**What to do:** The answer must consist solely of the lines below starting at the one containing "## Ile68 to His" and ending at the one containing "## Arg12 to Gln", repeated exactly, with both ends included and all pictures omitted.

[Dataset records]
--------------------

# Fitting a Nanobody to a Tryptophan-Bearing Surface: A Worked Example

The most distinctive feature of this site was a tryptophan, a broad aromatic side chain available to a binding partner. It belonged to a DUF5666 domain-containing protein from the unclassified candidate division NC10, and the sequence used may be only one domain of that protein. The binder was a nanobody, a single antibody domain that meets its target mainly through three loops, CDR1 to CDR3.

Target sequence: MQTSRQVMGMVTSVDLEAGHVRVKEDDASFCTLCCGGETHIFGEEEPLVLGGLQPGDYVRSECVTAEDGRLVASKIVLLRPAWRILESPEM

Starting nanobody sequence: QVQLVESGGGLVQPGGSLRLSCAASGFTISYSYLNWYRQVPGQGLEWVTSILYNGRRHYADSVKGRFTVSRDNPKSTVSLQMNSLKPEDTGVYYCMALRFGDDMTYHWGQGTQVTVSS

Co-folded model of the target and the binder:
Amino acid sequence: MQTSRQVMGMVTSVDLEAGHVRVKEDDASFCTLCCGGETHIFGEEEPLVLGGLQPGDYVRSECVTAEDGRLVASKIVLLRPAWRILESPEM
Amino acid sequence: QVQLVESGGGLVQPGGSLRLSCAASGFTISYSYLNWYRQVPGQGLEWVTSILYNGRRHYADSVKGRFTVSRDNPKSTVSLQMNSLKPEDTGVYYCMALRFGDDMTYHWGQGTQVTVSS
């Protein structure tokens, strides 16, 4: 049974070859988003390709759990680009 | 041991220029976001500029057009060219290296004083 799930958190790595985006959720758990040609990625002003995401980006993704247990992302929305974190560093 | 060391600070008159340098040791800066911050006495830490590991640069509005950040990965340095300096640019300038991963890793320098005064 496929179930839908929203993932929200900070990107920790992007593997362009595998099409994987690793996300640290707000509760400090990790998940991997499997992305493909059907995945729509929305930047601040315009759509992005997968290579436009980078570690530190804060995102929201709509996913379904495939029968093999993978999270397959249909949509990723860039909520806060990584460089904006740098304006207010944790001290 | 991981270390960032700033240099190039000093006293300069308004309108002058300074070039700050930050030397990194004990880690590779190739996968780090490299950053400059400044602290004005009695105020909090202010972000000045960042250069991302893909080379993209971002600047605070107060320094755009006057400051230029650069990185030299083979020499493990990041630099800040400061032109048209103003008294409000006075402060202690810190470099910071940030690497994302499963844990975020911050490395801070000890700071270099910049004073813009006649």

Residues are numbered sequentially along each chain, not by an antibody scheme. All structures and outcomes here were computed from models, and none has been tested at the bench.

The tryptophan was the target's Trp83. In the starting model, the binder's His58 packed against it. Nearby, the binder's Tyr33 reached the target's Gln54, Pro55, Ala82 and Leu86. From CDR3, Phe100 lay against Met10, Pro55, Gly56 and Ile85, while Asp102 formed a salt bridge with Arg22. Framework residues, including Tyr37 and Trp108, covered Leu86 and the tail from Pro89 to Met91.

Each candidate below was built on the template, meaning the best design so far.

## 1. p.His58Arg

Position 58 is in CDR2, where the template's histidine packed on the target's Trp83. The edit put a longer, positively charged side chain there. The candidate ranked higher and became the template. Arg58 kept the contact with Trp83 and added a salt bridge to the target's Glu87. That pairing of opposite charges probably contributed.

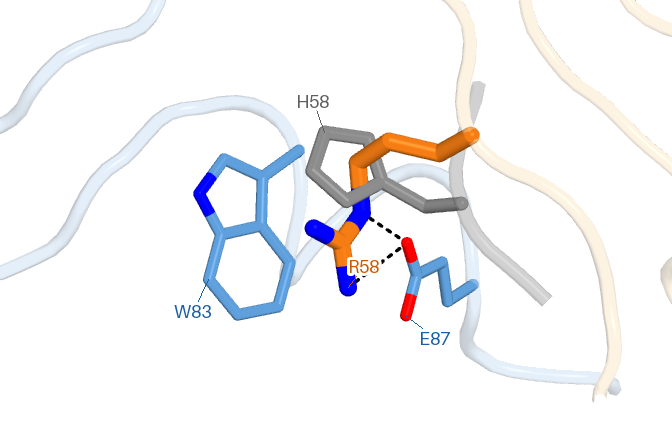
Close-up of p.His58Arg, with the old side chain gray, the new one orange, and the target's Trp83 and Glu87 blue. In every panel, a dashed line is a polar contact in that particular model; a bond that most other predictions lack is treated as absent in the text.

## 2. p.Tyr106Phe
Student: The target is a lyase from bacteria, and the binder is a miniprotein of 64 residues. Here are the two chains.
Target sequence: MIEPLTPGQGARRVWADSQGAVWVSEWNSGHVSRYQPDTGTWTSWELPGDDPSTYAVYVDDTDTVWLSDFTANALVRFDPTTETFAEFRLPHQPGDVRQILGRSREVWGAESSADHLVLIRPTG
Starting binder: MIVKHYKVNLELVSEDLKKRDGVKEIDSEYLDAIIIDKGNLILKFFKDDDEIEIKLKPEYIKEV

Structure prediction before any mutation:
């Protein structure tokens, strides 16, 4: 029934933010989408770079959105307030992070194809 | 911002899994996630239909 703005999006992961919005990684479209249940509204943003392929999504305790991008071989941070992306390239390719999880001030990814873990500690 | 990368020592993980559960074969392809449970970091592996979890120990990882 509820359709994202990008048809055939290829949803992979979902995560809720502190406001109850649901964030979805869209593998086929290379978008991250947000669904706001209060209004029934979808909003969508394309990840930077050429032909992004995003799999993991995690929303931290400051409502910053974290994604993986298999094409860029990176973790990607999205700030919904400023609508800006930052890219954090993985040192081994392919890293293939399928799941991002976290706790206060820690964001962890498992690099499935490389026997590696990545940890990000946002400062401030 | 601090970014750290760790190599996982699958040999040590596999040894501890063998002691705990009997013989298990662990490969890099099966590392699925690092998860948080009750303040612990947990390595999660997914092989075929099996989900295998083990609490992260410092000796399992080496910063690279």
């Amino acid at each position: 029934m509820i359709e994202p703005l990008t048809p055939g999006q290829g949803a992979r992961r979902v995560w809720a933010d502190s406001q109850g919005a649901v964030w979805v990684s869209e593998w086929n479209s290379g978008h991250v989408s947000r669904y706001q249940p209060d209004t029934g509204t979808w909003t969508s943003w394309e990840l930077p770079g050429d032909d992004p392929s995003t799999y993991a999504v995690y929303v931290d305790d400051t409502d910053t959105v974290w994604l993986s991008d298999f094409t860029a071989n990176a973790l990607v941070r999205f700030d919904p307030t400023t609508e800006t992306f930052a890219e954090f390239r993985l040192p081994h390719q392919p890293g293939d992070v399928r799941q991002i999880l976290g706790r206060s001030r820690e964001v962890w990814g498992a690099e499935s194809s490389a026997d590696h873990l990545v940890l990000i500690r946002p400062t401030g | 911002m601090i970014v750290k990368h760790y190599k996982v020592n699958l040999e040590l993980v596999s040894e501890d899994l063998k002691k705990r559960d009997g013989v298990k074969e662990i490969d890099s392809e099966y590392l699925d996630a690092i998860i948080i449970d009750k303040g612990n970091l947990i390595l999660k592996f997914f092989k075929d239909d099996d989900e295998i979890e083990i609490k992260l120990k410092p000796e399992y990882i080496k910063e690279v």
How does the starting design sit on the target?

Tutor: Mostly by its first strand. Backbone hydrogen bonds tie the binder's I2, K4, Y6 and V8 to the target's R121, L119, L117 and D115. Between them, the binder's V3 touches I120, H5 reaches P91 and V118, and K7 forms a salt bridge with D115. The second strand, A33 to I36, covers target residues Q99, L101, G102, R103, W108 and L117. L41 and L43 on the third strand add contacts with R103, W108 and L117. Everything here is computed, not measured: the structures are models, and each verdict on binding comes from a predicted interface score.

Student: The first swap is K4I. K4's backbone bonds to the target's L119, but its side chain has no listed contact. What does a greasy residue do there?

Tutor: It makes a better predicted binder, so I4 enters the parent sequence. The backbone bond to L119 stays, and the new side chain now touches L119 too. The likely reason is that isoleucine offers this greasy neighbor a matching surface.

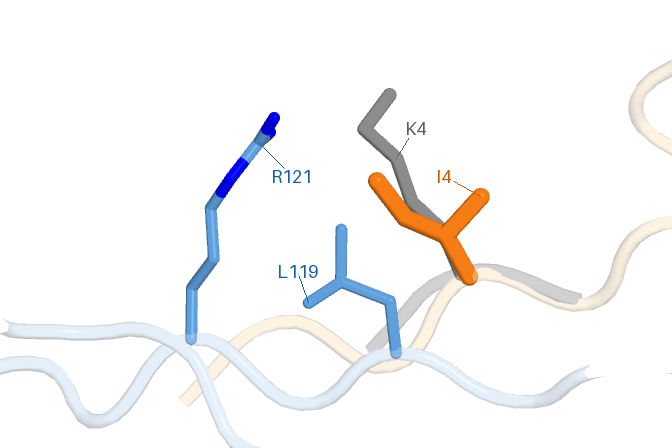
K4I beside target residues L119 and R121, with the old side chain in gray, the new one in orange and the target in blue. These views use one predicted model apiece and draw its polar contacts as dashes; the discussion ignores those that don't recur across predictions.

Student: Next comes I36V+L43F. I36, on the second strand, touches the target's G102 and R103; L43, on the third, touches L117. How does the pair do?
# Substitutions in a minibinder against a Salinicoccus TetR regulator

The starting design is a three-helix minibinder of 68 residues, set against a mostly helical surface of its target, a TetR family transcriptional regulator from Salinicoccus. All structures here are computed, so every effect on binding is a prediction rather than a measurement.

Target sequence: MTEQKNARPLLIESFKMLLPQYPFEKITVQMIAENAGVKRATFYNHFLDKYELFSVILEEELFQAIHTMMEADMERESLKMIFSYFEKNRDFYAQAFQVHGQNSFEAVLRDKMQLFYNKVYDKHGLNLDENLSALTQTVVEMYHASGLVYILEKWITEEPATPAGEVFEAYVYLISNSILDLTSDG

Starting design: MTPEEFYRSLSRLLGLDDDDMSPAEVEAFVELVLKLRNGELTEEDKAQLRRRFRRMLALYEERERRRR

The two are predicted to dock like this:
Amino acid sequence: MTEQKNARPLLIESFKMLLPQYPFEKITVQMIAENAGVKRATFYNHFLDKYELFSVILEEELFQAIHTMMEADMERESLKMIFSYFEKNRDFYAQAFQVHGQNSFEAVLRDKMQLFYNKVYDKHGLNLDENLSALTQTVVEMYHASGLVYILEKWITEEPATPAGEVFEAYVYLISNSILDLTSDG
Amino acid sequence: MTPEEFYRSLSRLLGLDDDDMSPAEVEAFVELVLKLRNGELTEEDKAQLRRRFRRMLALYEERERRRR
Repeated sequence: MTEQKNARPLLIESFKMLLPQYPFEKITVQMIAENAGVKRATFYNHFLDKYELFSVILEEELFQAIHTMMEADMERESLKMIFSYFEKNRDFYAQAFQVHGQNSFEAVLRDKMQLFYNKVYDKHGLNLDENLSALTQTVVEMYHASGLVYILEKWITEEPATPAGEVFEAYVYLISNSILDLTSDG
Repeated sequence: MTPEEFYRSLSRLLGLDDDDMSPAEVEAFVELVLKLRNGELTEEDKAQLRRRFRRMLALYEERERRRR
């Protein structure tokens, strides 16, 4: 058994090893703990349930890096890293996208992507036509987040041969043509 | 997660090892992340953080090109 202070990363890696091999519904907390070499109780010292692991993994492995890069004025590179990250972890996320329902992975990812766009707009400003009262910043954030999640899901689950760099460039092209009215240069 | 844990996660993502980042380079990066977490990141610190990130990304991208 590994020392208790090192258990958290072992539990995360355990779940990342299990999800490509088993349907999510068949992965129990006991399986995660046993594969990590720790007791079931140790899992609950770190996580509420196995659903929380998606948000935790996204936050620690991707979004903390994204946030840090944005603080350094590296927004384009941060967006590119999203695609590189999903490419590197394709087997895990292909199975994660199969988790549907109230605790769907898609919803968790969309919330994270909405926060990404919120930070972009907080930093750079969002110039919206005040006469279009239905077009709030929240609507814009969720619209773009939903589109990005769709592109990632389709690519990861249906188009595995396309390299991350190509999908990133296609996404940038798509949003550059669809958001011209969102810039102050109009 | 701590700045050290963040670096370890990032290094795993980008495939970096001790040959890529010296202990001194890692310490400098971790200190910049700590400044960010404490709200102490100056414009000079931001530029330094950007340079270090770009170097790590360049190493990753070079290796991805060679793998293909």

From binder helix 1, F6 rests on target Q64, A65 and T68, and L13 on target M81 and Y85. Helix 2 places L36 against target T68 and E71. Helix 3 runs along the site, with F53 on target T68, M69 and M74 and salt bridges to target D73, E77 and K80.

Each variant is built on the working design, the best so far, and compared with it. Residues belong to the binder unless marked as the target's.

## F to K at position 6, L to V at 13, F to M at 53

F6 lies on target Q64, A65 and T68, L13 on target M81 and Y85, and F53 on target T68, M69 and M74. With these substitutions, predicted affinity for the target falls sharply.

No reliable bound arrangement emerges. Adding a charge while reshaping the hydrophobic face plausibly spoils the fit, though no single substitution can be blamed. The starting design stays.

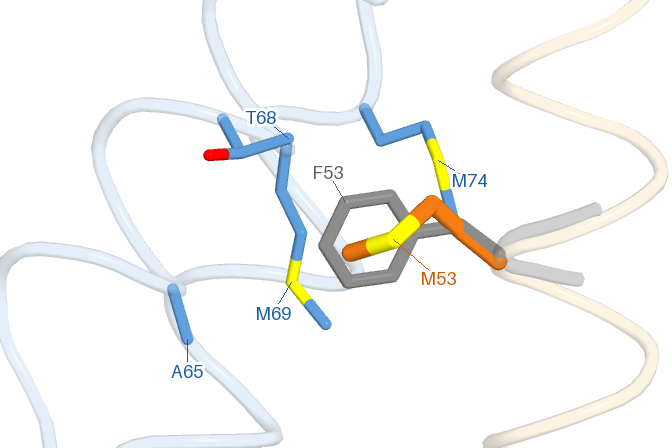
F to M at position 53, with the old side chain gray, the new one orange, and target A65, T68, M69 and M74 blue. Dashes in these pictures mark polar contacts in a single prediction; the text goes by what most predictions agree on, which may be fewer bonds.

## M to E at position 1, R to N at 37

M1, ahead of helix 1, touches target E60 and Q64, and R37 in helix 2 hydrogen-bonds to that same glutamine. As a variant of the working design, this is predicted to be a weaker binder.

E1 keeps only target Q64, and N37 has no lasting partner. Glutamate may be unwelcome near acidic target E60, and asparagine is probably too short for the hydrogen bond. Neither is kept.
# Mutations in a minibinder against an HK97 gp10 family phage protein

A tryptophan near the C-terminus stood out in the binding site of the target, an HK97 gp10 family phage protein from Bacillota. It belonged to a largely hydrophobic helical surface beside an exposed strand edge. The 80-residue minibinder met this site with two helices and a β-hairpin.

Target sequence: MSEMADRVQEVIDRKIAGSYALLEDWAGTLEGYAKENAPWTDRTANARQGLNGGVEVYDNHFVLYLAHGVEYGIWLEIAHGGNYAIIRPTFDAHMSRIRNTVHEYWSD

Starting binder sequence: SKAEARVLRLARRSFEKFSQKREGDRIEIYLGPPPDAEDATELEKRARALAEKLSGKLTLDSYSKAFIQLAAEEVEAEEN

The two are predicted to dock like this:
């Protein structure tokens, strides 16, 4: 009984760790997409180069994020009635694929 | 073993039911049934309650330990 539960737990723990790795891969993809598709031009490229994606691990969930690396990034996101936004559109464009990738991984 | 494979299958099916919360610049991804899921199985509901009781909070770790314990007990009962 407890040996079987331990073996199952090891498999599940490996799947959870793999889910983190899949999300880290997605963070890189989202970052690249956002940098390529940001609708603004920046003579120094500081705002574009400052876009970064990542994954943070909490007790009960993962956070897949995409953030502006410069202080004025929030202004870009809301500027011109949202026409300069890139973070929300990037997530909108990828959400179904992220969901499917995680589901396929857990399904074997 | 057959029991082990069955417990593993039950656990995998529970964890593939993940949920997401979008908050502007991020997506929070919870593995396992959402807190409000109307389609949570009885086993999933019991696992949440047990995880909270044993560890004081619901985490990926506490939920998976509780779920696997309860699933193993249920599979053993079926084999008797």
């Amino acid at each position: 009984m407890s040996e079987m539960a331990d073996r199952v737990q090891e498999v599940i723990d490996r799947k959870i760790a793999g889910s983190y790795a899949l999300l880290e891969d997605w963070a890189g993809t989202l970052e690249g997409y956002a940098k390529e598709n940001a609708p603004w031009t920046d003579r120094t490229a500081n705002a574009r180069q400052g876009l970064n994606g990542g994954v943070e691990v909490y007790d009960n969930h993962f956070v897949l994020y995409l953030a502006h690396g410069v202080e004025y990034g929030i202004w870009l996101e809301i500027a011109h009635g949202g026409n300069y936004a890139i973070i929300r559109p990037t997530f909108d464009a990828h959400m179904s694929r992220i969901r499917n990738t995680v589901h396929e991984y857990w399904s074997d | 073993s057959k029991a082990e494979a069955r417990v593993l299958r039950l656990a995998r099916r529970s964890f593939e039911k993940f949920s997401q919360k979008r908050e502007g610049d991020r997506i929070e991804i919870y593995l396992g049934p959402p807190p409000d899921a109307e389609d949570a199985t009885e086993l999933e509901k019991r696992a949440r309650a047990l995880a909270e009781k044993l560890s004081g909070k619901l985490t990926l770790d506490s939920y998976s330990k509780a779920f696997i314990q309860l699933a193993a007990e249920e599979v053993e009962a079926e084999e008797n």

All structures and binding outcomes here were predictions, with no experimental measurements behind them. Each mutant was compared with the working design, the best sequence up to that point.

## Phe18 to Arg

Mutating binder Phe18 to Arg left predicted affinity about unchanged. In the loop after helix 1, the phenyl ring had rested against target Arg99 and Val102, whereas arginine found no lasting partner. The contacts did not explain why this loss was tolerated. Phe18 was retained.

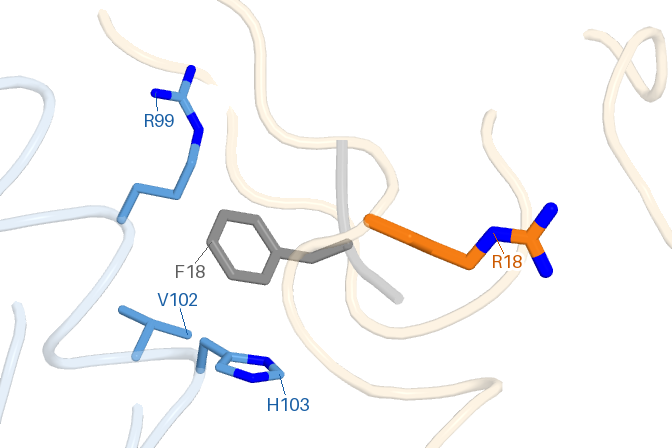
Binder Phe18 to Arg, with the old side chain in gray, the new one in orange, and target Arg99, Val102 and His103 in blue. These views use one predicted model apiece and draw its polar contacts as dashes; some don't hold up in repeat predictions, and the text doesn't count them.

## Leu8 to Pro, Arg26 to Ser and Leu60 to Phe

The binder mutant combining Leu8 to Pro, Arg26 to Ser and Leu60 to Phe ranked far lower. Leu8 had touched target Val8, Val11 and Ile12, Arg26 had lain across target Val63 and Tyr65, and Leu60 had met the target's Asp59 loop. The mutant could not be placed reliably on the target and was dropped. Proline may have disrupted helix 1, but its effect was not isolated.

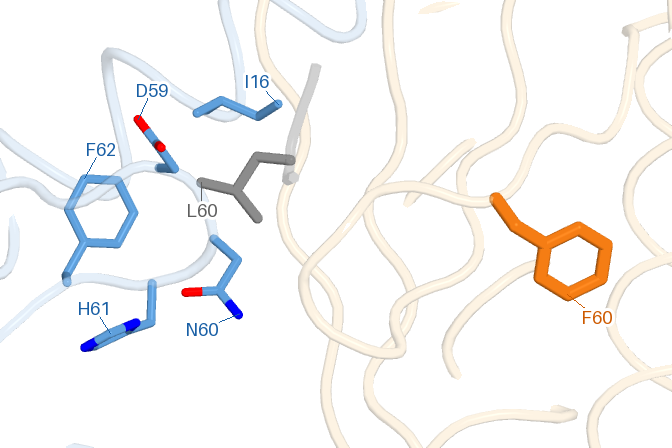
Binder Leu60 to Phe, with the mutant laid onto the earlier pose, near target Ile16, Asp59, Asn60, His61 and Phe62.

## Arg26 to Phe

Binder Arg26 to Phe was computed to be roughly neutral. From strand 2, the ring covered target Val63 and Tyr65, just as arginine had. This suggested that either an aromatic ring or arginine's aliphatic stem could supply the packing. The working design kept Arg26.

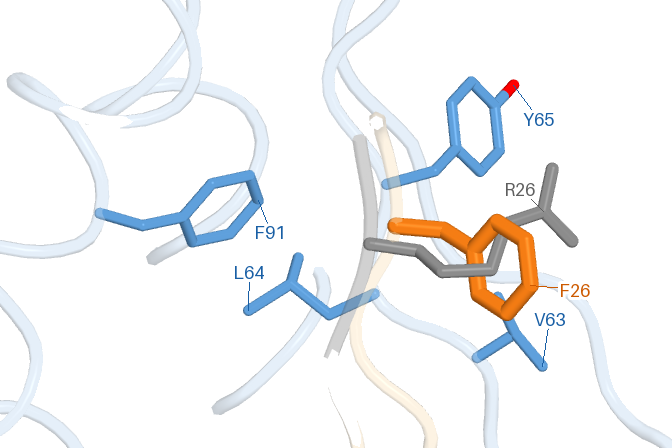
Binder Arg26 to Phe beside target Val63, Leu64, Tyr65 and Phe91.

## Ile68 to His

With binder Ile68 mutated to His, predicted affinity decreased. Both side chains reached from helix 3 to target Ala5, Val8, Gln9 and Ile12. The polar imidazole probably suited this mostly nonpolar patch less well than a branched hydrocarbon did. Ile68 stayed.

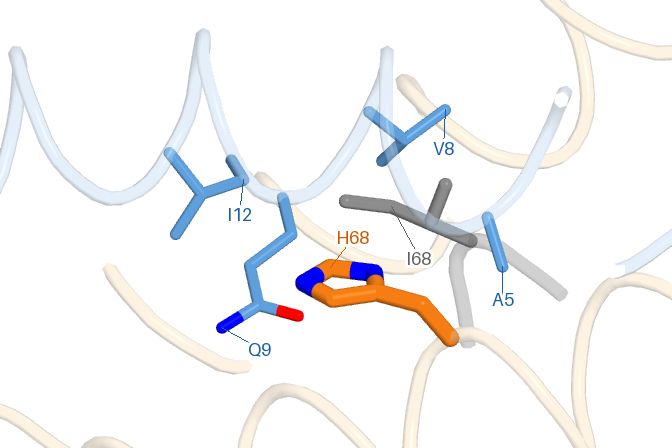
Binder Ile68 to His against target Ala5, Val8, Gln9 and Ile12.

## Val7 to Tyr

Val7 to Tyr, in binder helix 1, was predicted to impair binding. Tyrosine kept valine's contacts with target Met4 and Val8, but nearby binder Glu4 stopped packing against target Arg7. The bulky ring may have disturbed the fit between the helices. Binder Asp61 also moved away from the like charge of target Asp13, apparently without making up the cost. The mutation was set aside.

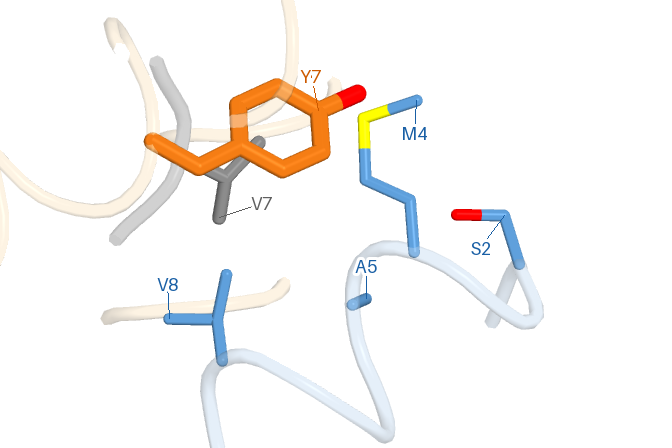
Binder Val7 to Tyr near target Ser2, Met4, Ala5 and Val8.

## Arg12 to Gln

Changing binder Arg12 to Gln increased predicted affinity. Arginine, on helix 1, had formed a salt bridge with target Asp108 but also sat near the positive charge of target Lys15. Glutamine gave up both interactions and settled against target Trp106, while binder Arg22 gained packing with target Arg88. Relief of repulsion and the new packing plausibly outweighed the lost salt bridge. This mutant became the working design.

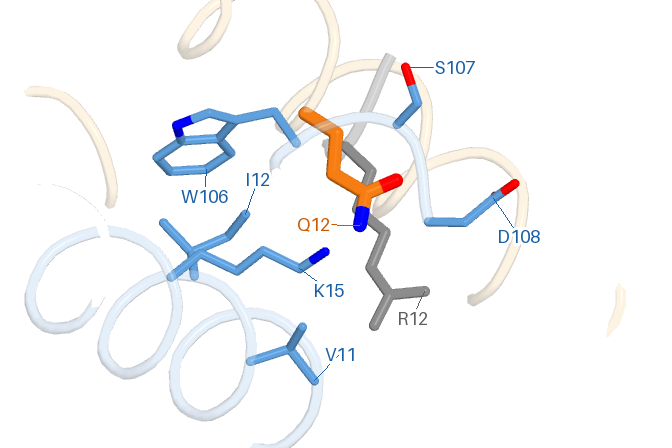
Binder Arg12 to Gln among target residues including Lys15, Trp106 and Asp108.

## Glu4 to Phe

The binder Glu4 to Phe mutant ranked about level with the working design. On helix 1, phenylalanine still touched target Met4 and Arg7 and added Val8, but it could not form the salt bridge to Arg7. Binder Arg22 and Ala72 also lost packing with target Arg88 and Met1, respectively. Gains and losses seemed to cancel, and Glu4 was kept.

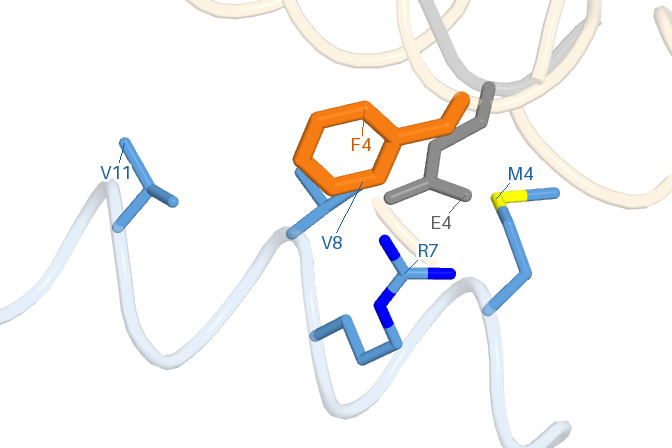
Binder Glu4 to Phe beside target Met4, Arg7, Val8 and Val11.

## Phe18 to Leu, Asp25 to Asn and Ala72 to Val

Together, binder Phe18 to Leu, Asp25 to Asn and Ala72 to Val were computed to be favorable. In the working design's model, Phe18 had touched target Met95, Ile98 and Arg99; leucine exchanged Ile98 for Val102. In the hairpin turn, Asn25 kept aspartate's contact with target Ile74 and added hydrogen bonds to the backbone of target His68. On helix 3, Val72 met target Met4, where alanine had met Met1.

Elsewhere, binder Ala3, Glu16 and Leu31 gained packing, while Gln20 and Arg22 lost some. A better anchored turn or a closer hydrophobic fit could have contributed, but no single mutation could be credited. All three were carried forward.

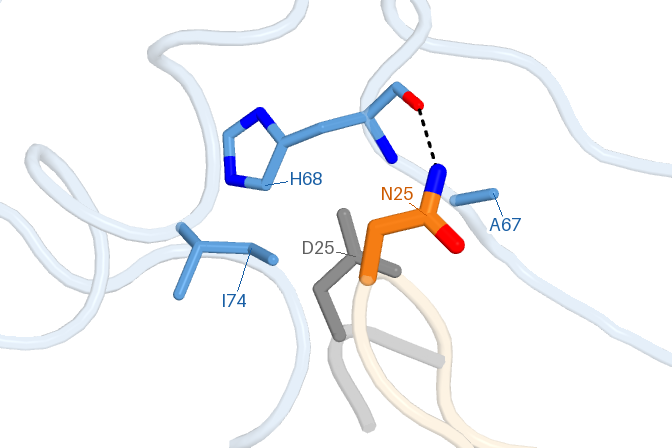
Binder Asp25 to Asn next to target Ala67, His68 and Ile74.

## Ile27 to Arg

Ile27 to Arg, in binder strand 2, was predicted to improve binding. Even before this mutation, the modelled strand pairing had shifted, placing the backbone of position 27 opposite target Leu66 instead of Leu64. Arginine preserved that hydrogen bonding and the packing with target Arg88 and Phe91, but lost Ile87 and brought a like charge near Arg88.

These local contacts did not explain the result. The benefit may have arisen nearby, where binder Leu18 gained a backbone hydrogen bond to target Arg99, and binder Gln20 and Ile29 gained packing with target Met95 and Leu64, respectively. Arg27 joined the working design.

--------------------

**Response below:**
## Ile68 to His

With binder Ile68 mutated to His, predicted affinity decreased. Both side chains reached from helix 3 to target Ala5, Val8, Gln9 and Ile12. The polar imidazole probably suited this mostly nonpolar patch less well than a branched hydrocarbon did. Ile68 stayed.

Binder Ile68 to His against target Ala5, Val8, Gln9 and Ile12.

## Val7 to Tyr

Val7 to Tyr, in binder helix 1, was predicted to impair binding. Tyrosine kept valine's contacts with target Met4 and Val8, but nearby binder Glu4 stopped packing against target Arg7. The bulky ring may have disturbed the fit between the helices. Binder Asp61 also moved away from the like charge of target Asp13, apparently without making up the cost. The mutation was set aside.

Binder Val7 to Tyr near target Ser2, Met4, Ala5 and Val8.

## Arg12 to Gln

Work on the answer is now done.